If I had been born in Syria as it is today, what would I have been like? Or paid a coyote to smuggle me across a border? Or climbed into a boat to strike out for safety? Some from those harsh conditions do well; we all know those stories, those triumphs against staggering odds. Most do not.

Success is an accident of birth. I see that now. I didn’t want to believe it. Who does? If you prosper, it implies that you are not as talented as you thought; if you do not, it suggests you never had, or will have, a chance.

So we cling to the myth of individual self-reliance. Mainly, I also see now, it is merely an excuse to look away from the hardships of others. To turn our backs on them.

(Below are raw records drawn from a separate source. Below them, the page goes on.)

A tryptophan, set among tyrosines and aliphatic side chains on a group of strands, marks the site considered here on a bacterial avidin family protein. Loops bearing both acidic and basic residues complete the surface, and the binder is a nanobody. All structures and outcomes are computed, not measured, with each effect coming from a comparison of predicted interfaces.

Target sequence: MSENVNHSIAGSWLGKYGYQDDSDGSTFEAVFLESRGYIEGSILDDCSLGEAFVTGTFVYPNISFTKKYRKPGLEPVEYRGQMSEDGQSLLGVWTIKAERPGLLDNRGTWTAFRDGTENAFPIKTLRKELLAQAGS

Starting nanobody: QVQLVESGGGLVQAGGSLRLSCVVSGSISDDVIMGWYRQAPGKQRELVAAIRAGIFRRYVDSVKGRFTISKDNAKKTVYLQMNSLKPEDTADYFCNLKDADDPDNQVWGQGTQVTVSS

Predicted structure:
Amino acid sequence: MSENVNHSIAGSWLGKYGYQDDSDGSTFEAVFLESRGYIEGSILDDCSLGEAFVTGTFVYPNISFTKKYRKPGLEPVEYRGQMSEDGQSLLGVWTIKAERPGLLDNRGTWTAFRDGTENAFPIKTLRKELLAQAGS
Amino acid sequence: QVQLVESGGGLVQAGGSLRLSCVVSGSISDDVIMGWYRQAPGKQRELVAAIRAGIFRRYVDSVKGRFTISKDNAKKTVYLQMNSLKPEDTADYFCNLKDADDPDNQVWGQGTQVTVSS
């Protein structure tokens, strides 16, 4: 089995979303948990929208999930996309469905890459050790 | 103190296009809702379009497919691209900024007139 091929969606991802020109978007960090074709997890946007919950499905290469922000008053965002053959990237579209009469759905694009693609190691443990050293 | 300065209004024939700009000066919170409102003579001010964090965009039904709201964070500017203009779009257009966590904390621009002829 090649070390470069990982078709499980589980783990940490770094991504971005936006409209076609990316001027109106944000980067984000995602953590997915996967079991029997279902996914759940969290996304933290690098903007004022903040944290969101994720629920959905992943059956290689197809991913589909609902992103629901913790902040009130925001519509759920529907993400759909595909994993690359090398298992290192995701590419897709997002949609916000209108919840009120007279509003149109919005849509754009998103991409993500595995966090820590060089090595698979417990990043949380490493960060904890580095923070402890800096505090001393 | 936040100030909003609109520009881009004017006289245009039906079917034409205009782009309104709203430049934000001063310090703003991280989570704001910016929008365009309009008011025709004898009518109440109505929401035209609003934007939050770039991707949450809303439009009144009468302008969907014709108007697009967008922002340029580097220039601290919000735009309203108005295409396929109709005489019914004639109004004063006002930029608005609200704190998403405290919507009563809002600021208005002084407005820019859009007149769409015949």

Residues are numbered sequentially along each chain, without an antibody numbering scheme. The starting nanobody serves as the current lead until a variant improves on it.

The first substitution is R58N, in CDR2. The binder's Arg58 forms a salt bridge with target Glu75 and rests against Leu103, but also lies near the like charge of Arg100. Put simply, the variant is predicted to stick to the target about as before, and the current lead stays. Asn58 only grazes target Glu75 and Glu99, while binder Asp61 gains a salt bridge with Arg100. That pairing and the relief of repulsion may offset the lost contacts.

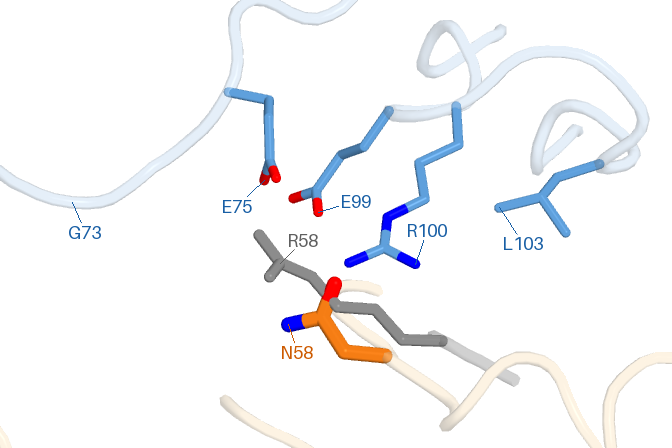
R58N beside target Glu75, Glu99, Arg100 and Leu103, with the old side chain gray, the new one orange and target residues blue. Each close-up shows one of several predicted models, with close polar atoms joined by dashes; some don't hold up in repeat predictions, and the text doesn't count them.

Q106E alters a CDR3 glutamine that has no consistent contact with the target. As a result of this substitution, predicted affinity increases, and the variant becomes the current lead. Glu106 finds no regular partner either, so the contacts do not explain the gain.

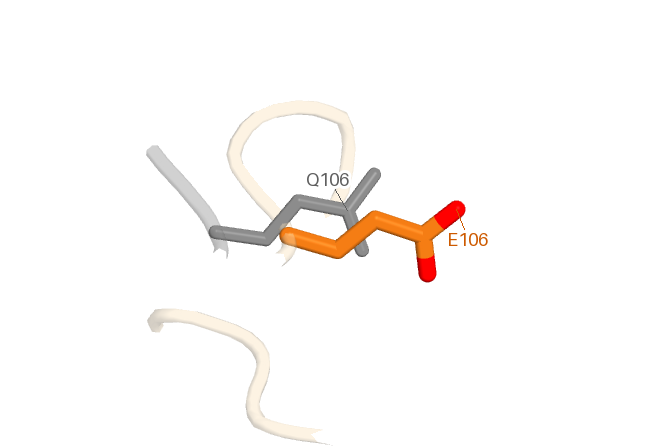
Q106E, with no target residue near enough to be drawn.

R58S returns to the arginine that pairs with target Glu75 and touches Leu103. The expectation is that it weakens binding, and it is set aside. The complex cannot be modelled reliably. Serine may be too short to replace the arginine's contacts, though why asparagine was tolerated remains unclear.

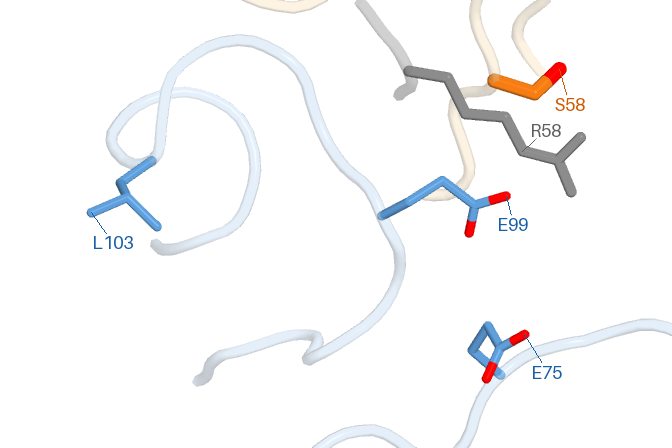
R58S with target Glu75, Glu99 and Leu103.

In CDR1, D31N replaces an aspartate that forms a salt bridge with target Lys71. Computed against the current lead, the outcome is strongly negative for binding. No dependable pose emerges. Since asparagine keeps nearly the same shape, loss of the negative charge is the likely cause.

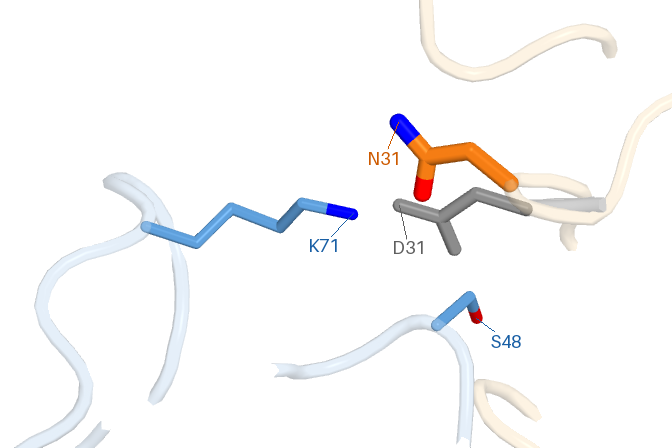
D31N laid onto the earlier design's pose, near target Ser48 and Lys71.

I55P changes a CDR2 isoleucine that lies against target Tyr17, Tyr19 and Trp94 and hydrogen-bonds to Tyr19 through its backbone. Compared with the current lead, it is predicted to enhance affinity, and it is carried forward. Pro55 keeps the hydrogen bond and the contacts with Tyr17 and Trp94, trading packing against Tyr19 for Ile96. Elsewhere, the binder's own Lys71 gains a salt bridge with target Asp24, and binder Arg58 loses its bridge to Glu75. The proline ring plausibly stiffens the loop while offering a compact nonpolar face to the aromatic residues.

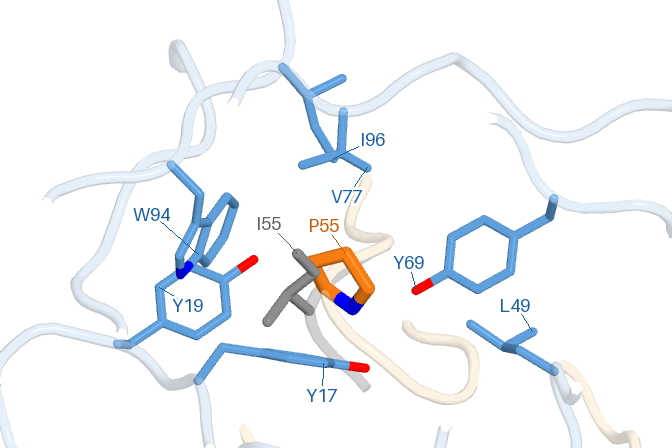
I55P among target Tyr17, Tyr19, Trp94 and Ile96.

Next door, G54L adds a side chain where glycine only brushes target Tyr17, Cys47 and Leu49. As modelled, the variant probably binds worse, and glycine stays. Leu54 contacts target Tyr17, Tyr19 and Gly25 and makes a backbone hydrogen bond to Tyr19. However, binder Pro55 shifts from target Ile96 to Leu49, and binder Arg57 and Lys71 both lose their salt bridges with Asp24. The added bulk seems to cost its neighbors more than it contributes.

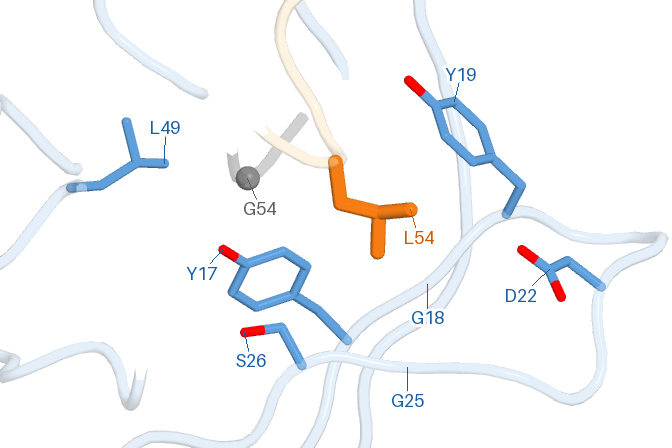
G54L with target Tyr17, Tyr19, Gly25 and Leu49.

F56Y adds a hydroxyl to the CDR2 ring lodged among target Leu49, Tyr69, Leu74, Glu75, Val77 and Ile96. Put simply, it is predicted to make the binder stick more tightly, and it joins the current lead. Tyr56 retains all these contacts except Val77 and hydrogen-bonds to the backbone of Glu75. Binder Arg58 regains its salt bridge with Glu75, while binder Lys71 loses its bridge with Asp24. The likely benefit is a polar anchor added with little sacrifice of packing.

Most of us would not step over a man bleeding in the street and walk on. Most of us would not ignore a crying child sitting alone on a street corner. We have hearts. We have empathy. But when the suffering is not right before us, we have worked out with our consciences a rationalization that permits us to ignore it. 

The poor should use the money that they spend on cell phones for health care instead. They shouldn’t be buying potato chips with food stamps. If they really wanted to work they could find  jobs; they’re just lazy. These are the kinds of things we, even the best of us, sometimes tell ourselves.

That’s not the way it is, though. That’s not the truth. And deep down, we know it.

I’m drinking tea with cookies and cutting roses for the dinner table because of where and to whom I was born. I have no moral superiority. I have no claim to greater virtue. I was just lucky.

Does that confer upon me, and all those in government and industry who like me were born into nutrient-rich environments, an obligation to help those who were less fortunate? For instance, by making sure that at least in our rich country no one is denied decent health care? 

The question, when asked honestly, answers itself.